# [TASK ITEM]
Copy out each line featuring the string "effects" from the entries beneath.

Start of EXERCISE INPUTS

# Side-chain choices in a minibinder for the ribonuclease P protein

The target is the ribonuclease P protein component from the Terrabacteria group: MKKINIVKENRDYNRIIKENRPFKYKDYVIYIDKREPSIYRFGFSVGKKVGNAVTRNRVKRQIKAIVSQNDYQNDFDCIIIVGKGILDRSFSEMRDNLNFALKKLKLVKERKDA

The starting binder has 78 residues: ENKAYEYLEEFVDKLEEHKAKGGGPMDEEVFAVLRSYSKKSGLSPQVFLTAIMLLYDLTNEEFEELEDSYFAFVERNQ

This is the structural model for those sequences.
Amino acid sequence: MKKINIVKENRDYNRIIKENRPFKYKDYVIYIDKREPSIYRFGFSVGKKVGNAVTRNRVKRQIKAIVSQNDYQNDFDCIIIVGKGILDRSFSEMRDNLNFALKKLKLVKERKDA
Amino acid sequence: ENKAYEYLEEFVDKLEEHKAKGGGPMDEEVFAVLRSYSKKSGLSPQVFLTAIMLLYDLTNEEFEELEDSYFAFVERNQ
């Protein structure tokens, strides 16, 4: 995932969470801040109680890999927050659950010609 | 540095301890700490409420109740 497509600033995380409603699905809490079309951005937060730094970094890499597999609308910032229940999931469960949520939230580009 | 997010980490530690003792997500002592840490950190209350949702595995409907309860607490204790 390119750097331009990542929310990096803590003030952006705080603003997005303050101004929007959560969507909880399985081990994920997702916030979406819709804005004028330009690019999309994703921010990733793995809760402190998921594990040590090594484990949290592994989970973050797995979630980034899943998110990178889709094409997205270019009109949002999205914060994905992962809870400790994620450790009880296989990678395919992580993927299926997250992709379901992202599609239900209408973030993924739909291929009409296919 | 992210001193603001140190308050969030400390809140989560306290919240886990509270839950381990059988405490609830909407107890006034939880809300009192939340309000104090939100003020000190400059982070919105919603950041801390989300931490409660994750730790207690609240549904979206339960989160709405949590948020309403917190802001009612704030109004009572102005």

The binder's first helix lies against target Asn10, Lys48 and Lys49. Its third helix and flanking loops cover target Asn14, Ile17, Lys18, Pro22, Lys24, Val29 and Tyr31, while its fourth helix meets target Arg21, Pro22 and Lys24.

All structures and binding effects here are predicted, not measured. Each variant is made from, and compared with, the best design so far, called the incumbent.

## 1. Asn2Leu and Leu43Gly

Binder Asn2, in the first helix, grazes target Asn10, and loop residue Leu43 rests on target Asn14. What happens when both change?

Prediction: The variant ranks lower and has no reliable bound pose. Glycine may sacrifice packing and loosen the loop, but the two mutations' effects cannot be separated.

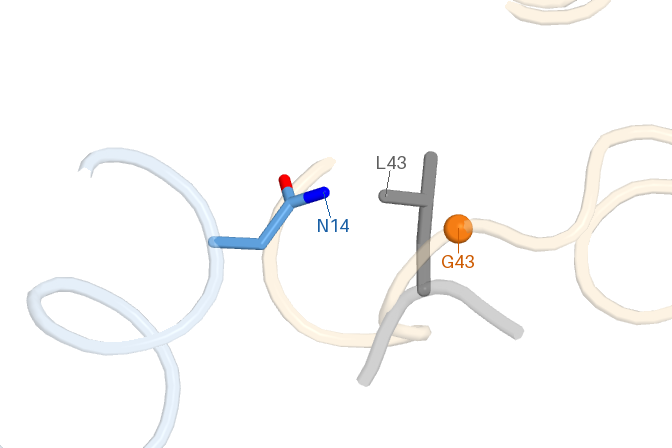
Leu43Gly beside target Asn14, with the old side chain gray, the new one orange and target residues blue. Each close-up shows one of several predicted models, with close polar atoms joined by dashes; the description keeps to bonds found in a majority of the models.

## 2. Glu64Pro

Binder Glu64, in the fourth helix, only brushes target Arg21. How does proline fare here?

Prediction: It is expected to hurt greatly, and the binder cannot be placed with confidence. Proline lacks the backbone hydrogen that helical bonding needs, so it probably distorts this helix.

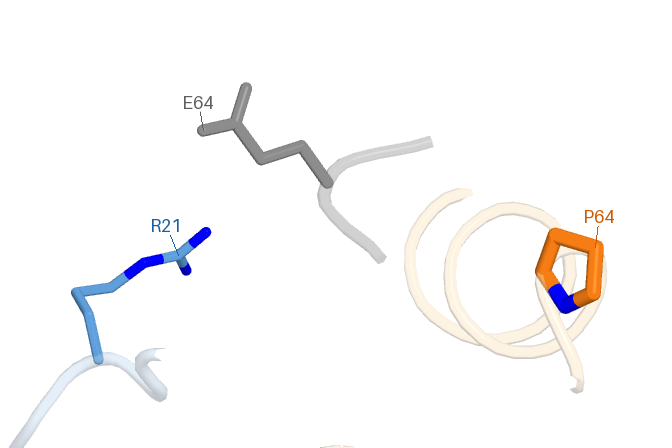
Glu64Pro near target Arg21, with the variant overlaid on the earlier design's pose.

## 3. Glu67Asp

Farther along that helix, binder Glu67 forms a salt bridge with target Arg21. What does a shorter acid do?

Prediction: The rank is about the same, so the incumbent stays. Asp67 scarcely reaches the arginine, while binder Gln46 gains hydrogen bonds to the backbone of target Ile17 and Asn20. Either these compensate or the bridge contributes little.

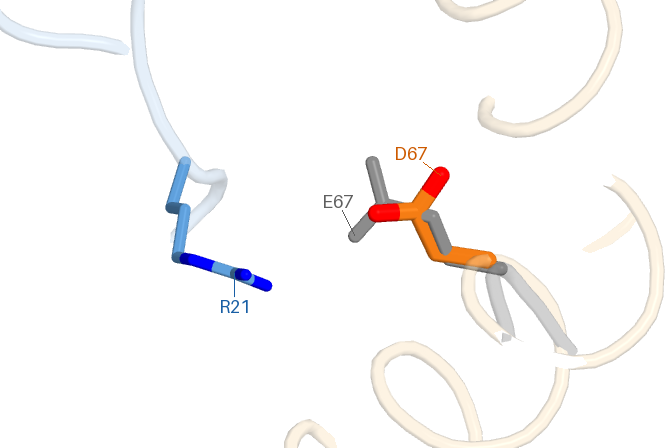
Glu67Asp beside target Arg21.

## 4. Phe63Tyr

End of EXERCISE INPUTS
Start of EXERCISE INPUTS

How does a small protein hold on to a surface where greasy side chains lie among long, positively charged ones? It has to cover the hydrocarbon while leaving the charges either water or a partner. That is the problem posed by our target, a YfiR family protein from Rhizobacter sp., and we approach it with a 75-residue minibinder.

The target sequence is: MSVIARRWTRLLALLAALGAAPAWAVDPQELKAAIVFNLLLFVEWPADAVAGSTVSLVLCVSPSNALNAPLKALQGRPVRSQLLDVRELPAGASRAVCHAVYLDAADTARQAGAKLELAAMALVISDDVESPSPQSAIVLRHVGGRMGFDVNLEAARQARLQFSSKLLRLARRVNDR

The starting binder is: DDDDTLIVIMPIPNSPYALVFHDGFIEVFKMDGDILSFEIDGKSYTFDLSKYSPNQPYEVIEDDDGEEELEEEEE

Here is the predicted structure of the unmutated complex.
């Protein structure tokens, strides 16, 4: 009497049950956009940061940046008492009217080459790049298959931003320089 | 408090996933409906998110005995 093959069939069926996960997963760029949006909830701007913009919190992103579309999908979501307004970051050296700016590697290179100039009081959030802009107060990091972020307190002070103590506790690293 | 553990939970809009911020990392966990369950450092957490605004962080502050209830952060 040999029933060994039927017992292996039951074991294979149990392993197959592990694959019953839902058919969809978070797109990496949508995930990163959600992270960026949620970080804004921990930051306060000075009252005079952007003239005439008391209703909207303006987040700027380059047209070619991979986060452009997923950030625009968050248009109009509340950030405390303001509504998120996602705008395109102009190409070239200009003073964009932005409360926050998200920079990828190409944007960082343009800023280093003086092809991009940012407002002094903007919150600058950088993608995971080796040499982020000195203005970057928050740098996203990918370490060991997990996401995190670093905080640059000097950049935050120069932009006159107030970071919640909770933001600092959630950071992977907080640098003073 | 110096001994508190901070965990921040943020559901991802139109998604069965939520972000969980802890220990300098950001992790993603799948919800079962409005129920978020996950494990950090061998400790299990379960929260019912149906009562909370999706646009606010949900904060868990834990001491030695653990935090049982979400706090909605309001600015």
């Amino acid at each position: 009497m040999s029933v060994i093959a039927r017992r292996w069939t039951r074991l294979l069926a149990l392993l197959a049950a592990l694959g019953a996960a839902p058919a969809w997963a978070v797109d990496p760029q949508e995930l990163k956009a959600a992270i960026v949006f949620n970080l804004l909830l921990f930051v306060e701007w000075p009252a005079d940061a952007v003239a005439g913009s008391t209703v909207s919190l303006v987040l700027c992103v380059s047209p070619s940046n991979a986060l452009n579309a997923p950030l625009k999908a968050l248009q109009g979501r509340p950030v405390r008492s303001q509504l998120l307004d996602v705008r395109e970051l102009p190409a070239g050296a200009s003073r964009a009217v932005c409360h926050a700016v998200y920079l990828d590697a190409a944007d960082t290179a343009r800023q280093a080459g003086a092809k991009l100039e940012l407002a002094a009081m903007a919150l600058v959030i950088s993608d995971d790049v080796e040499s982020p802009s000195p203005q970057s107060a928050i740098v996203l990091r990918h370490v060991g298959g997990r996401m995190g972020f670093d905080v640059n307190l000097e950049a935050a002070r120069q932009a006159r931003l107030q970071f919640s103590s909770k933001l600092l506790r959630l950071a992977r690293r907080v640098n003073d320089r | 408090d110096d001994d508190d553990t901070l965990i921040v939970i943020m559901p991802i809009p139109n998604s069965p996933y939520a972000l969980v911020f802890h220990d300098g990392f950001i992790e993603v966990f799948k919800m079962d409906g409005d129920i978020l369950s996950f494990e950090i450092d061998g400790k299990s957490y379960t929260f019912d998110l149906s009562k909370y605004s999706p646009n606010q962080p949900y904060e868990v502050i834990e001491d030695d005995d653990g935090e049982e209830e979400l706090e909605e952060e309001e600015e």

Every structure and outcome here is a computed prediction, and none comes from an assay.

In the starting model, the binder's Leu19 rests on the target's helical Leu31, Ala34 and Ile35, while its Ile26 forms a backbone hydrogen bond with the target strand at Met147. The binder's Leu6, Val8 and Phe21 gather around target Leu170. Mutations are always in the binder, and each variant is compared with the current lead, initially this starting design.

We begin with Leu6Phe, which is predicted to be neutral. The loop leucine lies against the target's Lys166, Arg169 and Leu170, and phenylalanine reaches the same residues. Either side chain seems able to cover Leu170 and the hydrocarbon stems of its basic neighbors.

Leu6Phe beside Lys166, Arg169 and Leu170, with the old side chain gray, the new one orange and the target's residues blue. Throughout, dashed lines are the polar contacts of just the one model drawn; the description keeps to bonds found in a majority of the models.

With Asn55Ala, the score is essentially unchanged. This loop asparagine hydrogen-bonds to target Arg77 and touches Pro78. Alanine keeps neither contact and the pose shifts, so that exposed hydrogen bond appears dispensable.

End of EXERCISE INPUTS
Start of EXERCISE INPUTS

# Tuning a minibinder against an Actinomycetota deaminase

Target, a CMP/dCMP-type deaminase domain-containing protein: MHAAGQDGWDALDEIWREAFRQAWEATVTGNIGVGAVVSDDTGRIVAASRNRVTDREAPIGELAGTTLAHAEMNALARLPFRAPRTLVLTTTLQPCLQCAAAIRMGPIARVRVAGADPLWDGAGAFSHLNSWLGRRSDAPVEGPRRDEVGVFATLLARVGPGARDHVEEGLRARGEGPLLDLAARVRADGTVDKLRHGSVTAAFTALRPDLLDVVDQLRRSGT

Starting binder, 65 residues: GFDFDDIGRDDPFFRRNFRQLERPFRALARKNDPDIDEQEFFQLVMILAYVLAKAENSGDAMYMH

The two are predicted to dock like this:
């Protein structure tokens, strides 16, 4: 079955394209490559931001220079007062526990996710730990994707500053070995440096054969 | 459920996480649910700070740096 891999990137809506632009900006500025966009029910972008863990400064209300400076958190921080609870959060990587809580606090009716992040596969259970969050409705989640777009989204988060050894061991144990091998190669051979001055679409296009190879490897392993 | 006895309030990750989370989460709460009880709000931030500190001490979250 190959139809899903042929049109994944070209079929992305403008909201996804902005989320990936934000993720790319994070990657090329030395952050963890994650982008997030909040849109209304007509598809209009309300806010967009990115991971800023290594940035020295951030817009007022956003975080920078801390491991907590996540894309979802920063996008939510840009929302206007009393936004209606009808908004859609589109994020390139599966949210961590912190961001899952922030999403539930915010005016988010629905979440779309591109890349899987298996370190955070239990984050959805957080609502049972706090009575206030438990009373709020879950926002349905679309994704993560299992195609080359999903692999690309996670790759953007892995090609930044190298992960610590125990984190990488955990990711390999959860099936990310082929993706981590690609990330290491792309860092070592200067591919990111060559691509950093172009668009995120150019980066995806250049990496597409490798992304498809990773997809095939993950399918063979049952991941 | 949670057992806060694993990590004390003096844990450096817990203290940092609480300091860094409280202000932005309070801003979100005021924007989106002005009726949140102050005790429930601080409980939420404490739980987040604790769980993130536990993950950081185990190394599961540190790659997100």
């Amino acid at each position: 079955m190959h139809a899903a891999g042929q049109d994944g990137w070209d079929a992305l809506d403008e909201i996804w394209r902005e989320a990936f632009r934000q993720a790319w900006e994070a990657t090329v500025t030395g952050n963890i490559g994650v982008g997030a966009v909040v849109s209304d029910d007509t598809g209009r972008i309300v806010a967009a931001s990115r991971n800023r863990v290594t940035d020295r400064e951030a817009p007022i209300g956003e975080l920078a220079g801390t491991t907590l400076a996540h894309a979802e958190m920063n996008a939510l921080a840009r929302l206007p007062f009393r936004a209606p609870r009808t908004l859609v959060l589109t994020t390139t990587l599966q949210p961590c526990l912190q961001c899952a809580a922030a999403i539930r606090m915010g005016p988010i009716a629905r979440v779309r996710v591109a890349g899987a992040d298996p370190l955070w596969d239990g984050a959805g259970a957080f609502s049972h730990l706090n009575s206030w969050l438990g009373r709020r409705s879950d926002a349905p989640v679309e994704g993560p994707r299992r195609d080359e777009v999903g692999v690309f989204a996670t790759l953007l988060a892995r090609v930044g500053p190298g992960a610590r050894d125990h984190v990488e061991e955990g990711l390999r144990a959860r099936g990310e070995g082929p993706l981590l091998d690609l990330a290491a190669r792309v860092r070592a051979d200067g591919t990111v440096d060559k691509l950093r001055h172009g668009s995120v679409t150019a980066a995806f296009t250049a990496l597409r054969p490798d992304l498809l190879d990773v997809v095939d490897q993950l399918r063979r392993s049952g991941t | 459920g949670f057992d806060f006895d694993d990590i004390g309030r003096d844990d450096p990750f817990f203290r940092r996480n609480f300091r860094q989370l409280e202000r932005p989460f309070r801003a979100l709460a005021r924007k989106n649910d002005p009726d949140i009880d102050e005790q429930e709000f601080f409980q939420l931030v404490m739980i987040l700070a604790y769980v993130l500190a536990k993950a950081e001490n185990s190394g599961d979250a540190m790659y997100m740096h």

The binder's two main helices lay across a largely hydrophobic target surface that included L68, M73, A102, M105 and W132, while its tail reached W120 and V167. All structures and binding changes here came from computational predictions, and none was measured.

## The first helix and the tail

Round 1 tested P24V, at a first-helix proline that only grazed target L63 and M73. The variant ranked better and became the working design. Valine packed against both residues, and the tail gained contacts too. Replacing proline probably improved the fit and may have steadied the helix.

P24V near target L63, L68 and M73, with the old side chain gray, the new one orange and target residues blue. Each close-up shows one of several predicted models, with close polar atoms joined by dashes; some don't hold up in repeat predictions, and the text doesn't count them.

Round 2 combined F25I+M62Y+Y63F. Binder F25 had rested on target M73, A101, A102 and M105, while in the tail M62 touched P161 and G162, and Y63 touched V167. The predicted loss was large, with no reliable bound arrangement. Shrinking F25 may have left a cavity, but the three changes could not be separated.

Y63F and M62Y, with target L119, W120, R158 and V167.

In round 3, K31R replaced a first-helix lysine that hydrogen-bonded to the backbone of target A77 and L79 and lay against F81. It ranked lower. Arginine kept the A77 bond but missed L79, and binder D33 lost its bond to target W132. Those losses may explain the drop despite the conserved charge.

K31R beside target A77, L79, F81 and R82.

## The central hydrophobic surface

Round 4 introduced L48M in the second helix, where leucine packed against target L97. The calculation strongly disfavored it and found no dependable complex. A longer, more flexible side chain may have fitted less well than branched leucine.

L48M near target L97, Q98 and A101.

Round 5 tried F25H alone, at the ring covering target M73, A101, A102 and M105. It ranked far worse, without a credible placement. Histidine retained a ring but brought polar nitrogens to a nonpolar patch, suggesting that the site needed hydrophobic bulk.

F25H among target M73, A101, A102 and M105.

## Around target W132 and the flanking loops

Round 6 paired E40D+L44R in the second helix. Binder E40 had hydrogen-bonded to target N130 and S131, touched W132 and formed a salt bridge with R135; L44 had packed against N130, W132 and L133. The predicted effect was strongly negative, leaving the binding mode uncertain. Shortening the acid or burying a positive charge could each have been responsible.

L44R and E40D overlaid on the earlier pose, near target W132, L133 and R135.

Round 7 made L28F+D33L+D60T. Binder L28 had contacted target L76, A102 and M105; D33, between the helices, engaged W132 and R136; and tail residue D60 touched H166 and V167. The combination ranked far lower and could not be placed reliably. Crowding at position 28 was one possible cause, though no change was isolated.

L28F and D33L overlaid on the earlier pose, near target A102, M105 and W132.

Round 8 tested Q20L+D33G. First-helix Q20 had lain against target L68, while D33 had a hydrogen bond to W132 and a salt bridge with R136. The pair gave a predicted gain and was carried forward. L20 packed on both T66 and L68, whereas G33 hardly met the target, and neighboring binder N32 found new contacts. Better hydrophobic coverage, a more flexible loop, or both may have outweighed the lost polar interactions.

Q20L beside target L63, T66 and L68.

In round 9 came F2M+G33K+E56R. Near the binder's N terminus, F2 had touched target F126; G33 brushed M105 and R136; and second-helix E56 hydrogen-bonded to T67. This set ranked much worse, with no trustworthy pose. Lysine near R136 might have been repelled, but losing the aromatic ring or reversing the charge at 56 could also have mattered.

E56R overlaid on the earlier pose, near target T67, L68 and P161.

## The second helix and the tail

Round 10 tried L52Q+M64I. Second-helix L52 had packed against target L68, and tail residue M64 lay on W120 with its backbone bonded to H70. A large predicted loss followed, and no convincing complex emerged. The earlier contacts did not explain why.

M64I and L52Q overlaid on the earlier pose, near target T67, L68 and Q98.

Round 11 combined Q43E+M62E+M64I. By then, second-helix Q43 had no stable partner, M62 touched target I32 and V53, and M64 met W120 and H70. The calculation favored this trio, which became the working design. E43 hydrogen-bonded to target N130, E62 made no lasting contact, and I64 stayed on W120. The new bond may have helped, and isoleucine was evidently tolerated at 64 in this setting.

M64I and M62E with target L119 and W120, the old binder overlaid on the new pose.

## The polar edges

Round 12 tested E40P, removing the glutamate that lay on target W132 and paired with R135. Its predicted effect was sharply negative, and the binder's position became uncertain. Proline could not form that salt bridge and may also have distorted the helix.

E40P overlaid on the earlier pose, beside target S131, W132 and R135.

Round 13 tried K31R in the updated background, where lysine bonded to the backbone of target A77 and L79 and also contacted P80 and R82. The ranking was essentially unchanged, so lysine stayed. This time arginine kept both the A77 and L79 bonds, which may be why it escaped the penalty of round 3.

End of EXERCISE INPUTS

# [RESPONSE TO THIS TASK]
All structures and binding effects here are predicted, not measured. Each variant is made from, and compared with, the best design so far, called the incumbent.
Prediction: The variant ranks lower and has no reliable bound pose. Glycine may sacrifice packing and loosen the loop, but the two mutations' effects cannot be separated.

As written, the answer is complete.